**Task to complete:**
Search the entries below for the word "arginines" and copy each line that has it.

**Record extracts:**
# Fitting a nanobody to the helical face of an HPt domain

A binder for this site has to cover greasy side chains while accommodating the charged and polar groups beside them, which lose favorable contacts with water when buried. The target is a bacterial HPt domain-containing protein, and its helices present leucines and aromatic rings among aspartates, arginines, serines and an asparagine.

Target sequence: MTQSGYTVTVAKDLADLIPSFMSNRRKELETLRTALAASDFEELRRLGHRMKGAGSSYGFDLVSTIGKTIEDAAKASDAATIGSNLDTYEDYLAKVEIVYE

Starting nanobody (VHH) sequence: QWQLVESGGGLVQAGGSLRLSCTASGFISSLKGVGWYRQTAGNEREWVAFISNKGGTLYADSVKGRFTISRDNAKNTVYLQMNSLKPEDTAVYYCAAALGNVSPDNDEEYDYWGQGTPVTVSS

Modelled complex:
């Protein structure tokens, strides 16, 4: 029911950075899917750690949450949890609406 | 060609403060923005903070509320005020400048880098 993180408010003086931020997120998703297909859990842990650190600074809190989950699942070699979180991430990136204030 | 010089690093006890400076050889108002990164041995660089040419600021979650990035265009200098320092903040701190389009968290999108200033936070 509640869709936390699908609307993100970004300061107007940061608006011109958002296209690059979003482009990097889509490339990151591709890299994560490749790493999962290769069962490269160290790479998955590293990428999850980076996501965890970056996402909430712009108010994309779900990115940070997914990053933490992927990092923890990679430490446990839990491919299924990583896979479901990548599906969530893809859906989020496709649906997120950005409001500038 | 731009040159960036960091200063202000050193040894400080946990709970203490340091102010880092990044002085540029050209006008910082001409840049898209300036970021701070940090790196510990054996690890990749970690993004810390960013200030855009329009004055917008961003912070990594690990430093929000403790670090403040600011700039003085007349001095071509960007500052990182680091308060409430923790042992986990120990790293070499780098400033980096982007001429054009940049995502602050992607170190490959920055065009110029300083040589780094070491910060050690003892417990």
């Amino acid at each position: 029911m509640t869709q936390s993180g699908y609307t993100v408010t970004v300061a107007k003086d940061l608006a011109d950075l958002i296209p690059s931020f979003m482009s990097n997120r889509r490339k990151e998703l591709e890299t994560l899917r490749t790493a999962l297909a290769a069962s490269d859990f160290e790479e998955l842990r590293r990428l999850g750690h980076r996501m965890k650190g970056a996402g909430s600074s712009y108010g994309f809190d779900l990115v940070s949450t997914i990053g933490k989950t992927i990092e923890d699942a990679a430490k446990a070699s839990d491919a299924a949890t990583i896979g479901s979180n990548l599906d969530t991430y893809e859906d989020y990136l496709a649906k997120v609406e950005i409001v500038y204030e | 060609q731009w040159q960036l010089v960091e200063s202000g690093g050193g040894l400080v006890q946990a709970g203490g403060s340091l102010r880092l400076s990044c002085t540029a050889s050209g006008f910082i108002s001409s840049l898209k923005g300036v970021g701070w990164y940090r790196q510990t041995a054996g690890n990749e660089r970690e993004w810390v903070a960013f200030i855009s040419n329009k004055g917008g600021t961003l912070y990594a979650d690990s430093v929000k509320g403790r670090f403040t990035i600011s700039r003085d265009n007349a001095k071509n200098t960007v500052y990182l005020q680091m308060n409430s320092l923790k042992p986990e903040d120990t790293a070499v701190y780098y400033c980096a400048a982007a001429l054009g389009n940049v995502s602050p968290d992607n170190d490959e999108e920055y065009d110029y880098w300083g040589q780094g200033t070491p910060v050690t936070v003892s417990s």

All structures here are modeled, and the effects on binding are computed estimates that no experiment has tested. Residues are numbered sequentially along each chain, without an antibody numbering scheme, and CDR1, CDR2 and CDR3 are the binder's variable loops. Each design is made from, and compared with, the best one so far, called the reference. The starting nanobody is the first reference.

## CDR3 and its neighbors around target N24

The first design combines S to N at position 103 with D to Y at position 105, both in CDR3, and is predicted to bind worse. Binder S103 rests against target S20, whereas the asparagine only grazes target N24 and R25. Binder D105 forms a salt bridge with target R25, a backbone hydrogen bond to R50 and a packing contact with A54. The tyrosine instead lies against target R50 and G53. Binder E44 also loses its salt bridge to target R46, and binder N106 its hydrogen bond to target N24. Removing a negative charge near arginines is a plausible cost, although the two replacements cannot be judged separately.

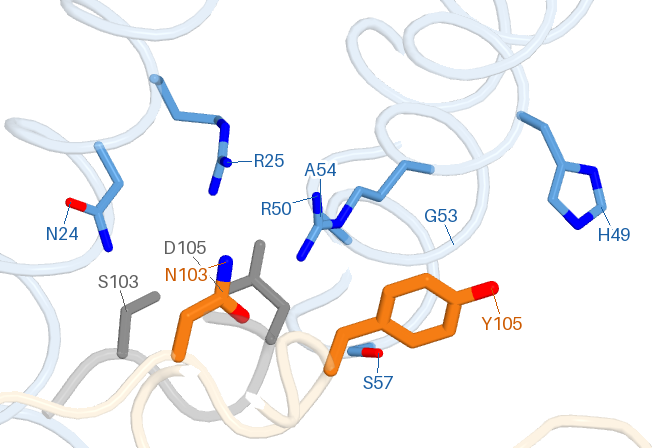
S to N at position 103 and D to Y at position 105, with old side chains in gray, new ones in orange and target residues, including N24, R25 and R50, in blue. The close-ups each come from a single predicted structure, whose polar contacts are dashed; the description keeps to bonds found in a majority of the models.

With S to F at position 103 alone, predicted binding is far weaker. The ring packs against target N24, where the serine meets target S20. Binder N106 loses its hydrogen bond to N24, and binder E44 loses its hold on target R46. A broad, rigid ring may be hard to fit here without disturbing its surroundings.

**Expected answer:**
A binder for this site has to cover greasy side chains while accommodating the charged and polar groups beside them, which lose favorable contacts with water when buried. The target is a bacterial HPt domain-containing protein, and its helices present leucines and aromatic rings among aspartates, arginines, serines and an asparagine.
The first design combines S to N at position 103 with D to Y at position 105, both in CDR3, and is predicted to bind worse. Binder S103 rests against target S20, whereas the asparagine only grazes target N24 and R25. Binder D105 forms a salt bridge with target R25, a backbone hydrogen bond to R50 and a packing contact with A54. The tyrosine instead lies against target R50 and G53. Binder E44 also loses its salt bridge to target R46, and binder N106 its hydrogen bond to target N24. Removing a negative charge near arginines is a plausible cost, although the two replacements cannot be judged separately.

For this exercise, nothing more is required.